Insects show a remarkable ability to learn and retain memories. Honeybees not only remember directions from fellow workers to find suitable foraging grounds, but can also sniff out landmines when trained using classical conditioning (like Pavlov’s dogs). Wasps and other hymenopterans (bees, wasps, and ants) have shown the ability to learn how to detect drugs, fungal infections, and even cancer. But these are all examples of insects learning in adulthood. What happens to the memories an insect makes in its larval form?
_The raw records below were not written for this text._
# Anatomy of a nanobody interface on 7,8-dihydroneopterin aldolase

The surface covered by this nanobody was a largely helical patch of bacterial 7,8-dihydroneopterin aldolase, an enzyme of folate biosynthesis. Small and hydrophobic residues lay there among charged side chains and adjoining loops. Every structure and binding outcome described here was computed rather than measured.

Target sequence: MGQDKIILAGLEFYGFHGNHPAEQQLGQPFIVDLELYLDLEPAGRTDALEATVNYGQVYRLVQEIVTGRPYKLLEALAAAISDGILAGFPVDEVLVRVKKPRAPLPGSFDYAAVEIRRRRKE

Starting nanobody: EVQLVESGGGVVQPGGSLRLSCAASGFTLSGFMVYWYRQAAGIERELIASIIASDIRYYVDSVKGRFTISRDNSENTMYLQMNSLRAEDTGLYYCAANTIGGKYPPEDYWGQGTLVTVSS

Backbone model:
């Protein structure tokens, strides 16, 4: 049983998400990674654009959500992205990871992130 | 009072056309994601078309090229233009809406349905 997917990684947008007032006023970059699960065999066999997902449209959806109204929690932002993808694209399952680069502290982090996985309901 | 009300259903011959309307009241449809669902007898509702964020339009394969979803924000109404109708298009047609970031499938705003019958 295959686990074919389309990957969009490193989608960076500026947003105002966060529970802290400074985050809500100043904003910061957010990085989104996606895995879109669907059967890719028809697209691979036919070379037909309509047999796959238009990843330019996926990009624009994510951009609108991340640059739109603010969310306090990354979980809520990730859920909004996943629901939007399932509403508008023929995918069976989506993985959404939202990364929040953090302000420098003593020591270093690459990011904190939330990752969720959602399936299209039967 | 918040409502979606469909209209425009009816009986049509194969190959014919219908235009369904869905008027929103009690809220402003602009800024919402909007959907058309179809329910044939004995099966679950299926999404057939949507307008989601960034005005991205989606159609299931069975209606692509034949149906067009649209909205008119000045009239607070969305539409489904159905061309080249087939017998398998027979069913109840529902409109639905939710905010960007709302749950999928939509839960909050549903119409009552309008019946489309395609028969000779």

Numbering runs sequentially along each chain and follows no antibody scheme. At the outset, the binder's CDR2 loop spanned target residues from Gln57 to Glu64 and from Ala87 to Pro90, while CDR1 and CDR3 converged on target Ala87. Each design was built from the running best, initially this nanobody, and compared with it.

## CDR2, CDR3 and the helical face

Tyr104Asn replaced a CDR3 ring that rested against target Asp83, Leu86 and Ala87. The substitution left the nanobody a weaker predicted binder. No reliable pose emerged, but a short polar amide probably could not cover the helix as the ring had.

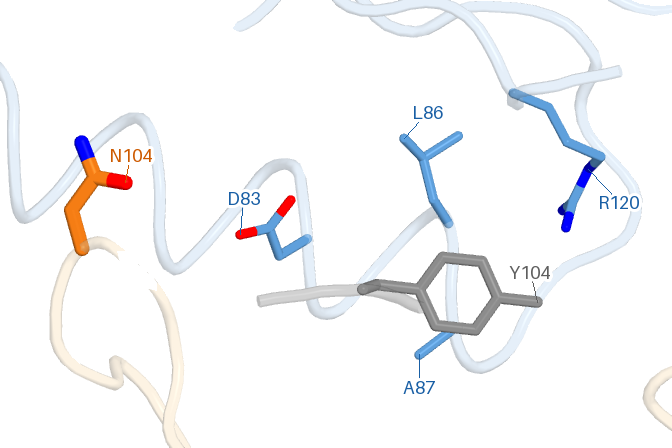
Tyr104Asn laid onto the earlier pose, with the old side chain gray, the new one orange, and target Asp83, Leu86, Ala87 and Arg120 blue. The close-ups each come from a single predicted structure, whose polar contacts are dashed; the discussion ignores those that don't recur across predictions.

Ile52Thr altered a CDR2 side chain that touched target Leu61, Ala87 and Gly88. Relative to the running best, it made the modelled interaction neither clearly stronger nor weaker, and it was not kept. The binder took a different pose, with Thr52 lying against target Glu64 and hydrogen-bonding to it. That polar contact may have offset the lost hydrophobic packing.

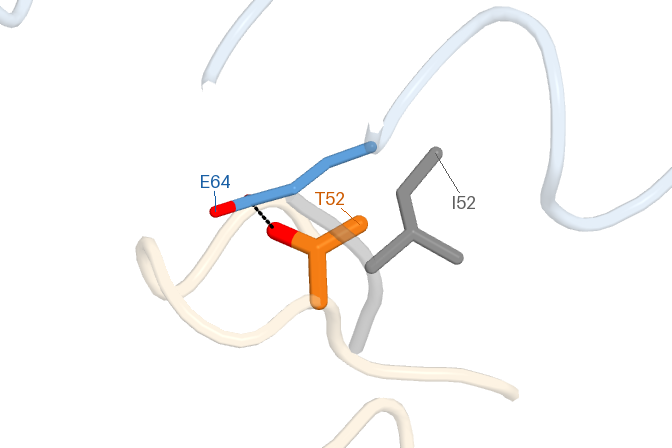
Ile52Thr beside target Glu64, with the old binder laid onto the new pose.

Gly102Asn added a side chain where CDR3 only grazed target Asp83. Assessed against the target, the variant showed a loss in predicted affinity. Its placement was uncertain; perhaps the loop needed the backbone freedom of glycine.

Do insects that go through complete metamorphosis – like flies, bees, ants, wasps, butterflies, and beetles – retain memories of their so-called childhood?
It’s widely known that holometabolous insects (those that go through complete metamorphosis with four distinct life stages – egg, larva, pupa, and adult) liquefy during their pupal stage, only to emerge later as (solid) adults. However, the amorphous blob within the pupal chamber does not spontaneously reform into an adult; the goo is the remnants of digested larval tissue cells, and once the larval cells break down, they cannot be reconstructed. The adult structures form from minuscule sacks of cells (roughly 10-50 cells in size) called imaginal discs.
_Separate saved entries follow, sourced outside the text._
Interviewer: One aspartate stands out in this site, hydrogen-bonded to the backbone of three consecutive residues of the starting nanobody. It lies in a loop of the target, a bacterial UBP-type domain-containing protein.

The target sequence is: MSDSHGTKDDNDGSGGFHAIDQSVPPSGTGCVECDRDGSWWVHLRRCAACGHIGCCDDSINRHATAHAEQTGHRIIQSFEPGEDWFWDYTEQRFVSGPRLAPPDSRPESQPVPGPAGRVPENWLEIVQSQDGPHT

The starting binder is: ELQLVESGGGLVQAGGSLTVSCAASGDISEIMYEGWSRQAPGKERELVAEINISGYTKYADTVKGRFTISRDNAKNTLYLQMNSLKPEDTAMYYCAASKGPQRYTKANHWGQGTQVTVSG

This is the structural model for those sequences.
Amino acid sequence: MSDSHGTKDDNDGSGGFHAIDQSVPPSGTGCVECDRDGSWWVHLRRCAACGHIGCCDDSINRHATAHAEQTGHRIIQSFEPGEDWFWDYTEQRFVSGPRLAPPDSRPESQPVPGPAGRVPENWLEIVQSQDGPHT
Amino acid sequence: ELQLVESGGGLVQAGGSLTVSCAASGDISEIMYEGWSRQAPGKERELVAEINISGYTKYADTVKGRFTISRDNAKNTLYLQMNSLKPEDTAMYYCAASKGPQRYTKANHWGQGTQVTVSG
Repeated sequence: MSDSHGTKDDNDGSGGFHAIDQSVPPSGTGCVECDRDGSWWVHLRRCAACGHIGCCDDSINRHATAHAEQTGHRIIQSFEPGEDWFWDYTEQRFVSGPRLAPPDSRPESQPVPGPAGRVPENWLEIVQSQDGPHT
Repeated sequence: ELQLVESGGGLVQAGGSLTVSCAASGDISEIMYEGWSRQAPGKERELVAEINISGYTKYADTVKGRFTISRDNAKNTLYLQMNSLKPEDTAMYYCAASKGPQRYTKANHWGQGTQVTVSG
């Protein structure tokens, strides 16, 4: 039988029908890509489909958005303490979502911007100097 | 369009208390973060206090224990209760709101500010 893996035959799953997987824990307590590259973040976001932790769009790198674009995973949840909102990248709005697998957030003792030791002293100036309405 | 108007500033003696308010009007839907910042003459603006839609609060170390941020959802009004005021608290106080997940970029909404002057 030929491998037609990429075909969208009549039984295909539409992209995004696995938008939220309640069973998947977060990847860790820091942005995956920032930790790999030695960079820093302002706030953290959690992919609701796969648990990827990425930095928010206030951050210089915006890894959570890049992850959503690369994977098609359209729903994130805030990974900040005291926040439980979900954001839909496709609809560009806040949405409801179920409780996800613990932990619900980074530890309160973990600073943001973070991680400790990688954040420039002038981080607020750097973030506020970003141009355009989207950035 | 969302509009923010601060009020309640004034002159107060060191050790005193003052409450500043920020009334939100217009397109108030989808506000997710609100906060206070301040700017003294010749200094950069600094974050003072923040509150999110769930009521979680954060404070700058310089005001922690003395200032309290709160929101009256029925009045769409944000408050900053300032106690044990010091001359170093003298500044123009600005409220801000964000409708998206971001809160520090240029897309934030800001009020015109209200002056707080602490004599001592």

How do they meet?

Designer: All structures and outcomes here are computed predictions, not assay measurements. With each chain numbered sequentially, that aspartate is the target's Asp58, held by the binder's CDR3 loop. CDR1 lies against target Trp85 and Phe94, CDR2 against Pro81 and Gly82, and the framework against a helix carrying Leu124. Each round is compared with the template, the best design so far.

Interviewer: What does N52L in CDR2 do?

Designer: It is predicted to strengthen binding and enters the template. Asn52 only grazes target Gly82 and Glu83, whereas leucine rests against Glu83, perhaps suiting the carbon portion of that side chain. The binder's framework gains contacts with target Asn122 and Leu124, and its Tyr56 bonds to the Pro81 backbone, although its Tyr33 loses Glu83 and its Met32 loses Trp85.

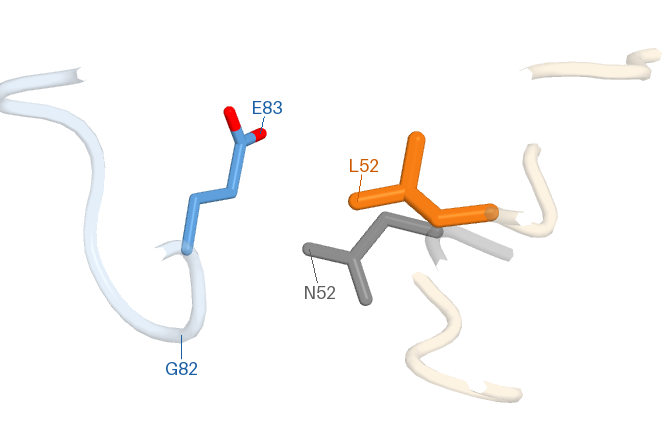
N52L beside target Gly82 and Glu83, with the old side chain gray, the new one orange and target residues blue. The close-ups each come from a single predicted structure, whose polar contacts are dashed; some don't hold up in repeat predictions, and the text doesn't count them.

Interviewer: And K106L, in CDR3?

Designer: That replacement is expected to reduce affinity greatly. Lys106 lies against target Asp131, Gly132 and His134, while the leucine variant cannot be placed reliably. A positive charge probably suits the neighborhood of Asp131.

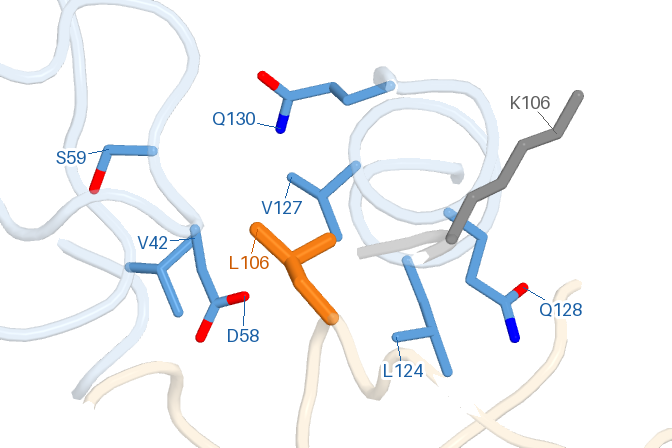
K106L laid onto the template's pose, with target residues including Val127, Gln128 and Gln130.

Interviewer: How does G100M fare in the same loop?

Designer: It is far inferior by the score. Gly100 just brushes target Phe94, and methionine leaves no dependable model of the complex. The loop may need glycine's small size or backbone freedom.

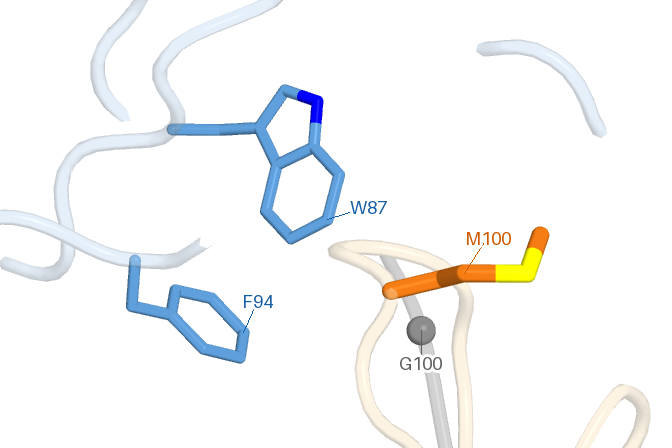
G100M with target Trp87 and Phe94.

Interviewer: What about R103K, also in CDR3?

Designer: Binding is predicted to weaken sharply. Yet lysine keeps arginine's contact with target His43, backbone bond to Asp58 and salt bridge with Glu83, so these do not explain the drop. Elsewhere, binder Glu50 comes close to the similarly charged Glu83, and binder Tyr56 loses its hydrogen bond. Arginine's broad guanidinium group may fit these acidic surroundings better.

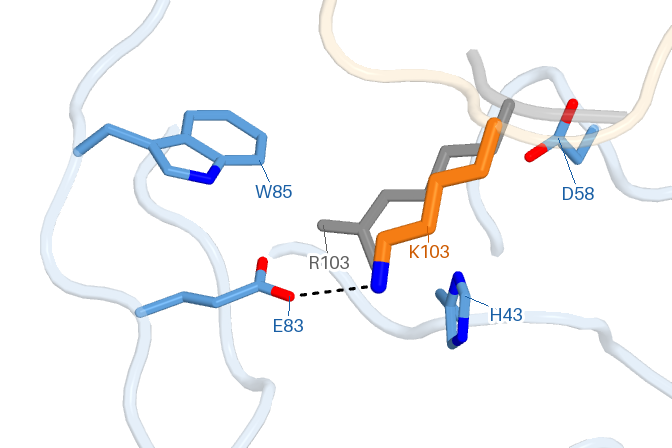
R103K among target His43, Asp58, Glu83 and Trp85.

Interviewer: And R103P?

Imaginal discs contain the building blocks of the adult insect form: wings, legs, antennae, etc. They form during embryonic development and remain dormant during the larval stage. During pupal development, they survive larval tissue degeneration and begin to rapidly divide and form the adult structures. Each imaginal disc is responsible for forming a different adult structure, and within a few days or weeks, the adult emerges, wings and all.
By all accounts, memories and associative behaviors should not persist after metamorphosis. In 2023, an extensive study following the brain activity of fruit flies during metamorphosis showed that, while some neurons were retained, all neural pathways were broken and reformed, essentially giving the flies brand-new brains. Even simple associative memories (those formed through classical conditioning) could not survive a total rewiring. However, previous studies indicate that insects with more complex nervous systems, like bees and butterflies, do retain associative memories after metamorphosis. In a 2008 study, tobacco hornworm moths avoided negative stimuli they were exposed to as larvae.
Additionally, butterflies and other insects will lay eggs on plants they matured on as larvae despite no longer utilizing those plants as food sources. “[O]ne wonders how these two types of observations relate,” says James Truman, professor emeritus at the University of Washington and principal investigator in the 2023 study. He suggests that these neural shuffles could look different in other insect species and other parts of the insect brain. “The challenge is in trying to find out the nature and extent of these effects.”
There is still plenty of work to be done in regards to the insect brain, how it forms memories, and how those memories persist despite goo-ification. But as scientists try to untangle the complex web of neurons and how they communicate and reorganize, just remember: If you insult a caterpillar, it might remember the slight when it’s a butterfly.